**** Material provided ****

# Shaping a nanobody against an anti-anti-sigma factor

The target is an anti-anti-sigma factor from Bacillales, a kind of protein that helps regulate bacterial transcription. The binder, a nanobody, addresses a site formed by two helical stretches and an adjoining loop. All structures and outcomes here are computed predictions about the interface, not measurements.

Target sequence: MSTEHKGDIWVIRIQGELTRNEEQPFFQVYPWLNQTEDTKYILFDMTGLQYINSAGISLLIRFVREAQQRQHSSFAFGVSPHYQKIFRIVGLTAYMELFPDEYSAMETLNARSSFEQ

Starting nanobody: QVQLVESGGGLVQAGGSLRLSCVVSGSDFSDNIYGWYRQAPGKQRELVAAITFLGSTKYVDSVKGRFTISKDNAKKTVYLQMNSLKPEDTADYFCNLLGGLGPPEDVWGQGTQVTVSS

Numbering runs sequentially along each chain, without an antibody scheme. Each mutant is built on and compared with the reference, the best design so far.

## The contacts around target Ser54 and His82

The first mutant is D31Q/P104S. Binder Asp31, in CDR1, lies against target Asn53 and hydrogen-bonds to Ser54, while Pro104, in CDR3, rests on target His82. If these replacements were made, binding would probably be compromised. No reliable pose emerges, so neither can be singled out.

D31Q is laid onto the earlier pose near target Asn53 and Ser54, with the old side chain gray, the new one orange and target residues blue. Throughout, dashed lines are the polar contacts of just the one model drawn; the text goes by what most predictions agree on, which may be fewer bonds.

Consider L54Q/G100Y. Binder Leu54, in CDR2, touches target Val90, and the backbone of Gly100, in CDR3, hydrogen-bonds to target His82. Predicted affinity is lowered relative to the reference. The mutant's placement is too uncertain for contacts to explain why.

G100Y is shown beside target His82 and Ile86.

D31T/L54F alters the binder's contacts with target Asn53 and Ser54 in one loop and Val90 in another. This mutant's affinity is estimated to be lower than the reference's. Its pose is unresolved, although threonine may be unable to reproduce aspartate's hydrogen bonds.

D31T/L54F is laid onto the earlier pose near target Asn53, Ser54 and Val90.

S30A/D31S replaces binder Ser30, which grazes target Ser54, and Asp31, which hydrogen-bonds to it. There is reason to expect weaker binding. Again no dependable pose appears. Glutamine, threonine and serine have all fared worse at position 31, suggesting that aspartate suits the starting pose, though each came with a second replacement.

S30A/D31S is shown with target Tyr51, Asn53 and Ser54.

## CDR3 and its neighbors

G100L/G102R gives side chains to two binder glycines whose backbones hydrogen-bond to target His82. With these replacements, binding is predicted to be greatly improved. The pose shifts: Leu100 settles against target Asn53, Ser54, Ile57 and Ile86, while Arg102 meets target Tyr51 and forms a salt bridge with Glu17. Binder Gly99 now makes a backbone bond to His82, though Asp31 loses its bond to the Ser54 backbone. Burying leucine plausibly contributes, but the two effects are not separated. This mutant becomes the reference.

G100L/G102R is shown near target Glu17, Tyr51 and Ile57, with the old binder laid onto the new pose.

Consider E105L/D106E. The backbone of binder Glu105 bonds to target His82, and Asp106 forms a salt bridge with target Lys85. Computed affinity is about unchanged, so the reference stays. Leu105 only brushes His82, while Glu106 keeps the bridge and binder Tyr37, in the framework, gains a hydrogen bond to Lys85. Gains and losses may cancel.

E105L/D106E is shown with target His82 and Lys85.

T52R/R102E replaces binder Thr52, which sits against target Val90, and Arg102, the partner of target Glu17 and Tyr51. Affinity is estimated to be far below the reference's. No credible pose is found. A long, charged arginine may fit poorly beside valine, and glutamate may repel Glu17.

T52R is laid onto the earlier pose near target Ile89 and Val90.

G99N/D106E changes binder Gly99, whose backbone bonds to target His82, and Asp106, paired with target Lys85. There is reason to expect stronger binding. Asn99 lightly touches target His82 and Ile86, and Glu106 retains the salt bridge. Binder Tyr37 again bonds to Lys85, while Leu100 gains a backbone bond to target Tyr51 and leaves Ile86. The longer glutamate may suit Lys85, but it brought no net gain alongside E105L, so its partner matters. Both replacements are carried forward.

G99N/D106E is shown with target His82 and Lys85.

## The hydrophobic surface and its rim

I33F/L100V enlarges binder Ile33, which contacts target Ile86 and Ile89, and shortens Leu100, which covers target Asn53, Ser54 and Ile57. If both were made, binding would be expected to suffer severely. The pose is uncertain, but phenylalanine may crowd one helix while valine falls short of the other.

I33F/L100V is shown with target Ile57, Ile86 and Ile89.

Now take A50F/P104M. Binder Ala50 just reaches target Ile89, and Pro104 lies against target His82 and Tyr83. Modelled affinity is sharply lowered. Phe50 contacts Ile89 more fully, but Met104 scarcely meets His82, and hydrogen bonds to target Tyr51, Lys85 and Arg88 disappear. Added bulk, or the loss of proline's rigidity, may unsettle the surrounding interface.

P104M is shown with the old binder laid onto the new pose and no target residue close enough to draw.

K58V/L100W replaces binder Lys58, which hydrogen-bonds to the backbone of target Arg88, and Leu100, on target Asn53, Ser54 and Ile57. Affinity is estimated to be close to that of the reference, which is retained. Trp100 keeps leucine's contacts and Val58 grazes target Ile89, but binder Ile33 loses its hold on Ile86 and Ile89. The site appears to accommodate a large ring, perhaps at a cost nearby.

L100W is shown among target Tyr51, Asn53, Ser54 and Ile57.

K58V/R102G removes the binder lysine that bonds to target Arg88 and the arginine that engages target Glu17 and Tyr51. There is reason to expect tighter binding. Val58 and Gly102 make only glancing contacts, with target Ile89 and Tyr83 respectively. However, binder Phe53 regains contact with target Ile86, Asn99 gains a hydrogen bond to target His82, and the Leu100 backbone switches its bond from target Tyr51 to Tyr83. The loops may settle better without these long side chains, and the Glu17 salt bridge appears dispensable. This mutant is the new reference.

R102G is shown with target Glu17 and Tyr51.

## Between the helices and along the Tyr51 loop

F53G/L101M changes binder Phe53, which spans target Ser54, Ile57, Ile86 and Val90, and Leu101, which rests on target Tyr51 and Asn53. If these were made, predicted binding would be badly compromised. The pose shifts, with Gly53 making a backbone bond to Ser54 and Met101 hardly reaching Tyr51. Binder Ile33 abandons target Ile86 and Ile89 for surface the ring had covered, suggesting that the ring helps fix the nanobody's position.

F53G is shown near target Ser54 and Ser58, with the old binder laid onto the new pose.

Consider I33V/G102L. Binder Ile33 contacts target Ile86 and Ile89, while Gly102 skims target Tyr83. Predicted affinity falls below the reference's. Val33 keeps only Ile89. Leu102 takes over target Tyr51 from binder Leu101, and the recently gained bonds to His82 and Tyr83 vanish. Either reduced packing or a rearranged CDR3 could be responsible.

****

Work to complete: Set down, from the entries above, exactly the lines from the one with "## Between the" up to and including the one with "F53G is shown", and no other lines.

Written solution:
## Between the helices and along the Tyr51 loop

F53G/L101M changes binder Phe53, which spans target Ser54, Ile57, Ile86 and Val90, and Leu101, which rests on target Tyr51 and Asn53. If these were made, predicted binding would be badly compromised. The pose shifts, with Gly53 making a backbone bond to Ser54 and Met101 hardly reaching Tyr51. Binder Ile33 abandons target Ile86 and Ile89 for surface the ring had covered, suggesting that the ring helps fix the nanobody's position.

F53G is shown near target Ser54 and Ser58, with the old binder laid onto the new pose.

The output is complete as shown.